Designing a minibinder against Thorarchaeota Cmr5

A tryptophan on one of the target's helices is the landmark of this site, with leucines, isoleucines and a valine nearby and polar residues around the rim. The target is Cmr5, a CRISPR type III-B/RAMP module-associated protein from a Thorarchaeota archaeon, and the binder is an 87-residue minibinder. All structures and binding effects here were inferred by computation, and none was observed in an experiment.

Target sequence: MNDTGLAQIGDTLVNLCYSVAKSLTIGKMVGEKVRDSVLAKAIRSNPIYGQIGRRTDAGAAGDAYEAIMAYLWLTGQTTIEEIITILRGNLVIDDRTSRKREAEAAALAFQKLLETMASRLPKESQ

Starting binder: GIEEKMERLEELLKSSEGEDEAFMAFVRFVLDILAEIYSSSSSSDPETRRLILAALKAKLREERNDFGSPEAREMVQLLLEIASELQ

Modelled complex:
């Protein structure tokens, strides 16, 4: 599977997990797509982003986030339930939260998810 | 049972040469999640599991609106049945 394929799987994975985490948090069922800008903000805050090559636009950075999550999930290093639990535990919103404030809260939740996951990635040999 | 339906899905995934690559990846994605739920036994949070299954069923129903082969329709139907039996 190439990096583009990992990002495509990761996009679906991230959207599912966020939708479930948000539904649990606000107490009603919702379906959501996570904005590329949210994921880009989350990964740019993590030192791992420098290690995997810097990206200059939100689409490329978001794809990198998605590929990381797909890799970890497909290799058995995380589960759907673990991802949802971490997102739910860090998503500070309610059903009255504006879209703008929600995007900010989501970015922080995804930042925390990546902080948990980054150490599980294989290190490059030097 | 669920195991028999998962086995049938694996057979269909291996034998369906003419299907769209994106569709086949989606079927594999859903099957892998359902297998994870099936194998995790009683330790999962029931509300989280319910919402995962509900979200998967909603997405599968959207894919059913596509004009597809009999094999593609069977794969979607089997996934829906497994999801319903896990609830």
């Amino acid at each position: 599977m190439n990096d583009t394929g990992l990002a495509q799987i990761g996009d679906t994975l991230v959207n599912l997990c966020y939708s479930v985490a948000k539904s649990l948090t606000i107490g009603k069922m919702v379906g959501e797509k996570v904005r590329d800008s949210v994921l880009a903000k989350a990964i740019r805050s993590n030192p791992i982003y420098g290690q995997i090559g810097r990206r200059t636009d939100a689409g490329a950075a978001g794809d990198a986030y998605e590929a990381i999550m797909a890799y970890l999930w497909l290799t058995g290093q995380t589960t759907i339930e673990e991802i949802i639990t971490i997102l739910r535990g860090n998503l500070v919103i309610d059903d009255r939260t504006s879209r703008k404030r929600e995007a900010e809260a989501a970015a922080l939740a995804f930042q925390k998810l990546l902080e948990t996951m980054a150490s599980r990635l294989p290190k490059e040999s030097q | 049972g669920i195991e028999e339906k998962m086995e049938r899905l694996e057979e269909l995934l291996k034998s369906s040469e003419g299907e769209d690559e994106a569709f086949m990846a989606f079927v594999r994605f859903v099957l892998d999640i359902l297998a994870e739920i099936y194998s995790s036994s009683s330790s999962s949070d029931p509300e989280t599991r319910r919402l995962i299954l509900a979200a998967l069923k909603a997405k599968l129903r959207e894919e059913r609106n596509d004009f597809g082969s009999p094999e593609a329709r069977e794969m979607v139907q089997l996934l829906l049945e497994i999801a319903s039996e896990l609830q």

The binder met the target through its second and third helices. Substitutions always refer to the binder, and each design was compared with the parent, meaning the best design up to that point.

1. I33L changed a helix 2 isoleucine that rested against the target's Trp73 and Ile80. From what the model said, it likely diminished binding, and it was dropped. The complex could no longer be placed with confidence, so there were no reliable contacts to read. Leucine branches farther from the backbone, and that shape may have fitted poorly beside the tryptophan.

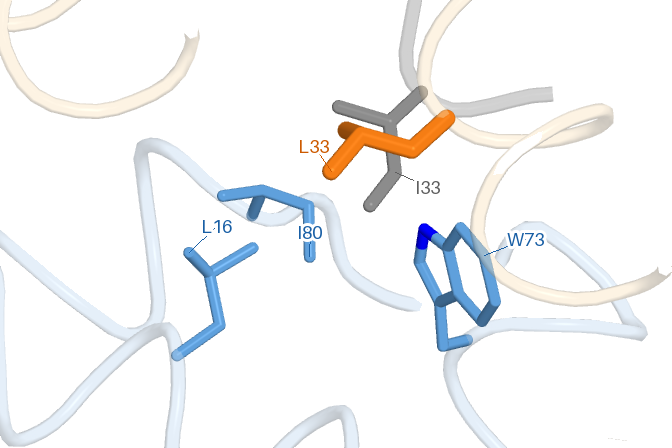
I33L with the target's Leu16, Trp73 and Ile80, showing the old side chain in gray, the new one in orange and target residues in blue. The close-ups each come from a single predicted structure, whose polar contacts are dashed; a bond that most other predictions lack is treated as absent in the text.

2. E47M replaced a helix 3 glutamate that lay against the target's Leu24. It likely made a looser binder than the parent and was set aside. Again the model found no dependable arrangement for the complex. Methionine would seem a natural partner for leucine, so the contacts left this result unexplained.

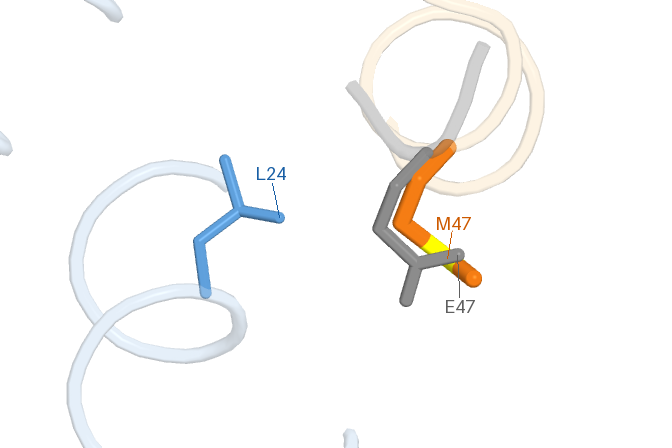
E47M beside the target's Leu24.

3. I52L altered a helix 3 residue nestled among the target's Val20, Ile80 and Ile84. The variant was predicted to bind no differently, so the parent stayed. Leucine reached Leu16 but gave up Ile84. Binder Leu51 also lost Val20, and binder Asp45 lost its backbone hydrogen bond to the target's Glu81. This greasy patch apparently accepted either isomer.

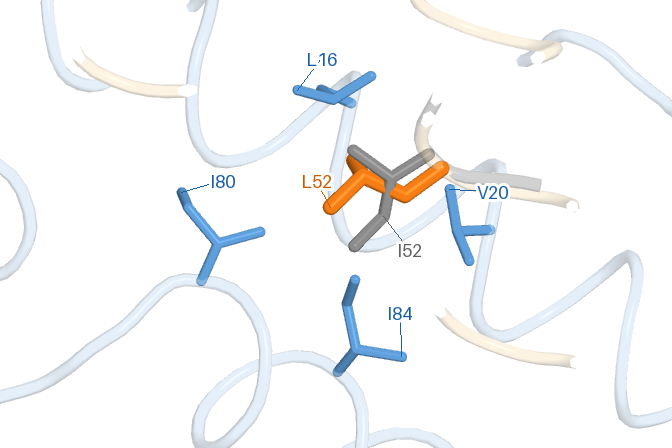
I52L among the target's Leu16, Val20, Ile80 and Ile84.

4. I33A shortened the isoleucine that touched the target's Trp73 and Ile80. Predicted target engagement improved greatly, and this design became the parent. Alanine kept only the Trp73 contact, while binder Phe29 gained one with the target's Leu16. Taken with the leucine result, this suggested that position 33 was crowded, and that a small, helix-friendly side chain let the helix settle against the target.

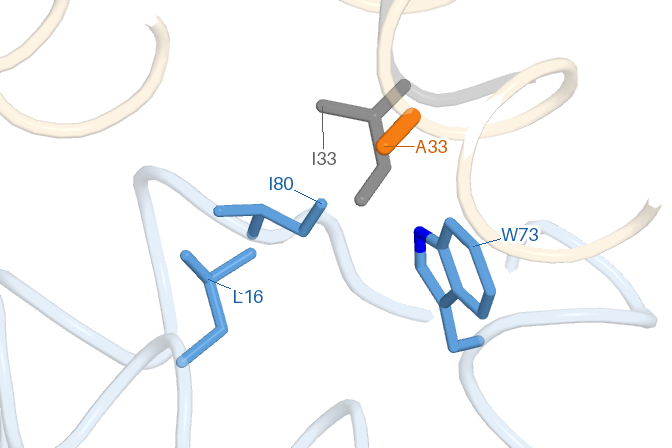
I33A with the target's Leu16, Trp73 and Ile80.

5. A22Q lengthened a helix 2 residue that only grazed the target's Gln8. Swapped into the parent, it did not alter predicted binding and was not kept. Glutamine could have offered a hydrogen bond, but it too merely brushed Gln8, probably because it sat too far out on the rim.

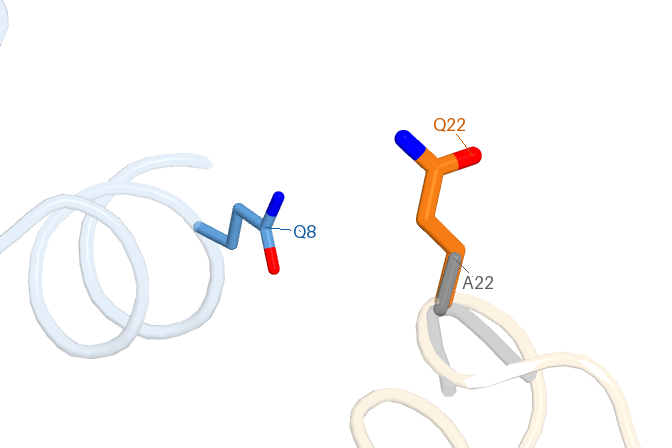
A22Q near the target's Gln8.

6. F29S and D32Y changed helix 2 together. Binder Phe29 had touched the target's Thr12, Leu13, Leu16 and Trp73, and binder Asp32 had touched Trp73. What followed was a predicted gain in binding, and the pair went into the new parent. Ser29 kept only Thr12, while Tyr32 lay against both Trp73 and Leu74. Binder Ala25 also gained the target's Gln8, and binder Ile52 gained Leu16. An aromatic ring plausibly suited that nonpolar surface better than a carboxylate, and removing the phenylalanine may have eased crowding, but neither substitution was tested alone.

================

Exercise goal:
Go through the entries and copy every line that has "Thorarchaeota".

Task solution:
Designing a minibinder against Thorarchaeota Cmr5
A tryptophan on one of the target's helices is the landmark of this site, with leucines, isoleucines and a valine nearby and polar residues around the rim. The target is Cmr5, a CRISPR type III-B/RAMP module-associated protein from a Thorarchaeota archaeon, and the binder is an 87-residue minibinder. All structures and binding effects here were inferred by computation, and none was observed in an experiment.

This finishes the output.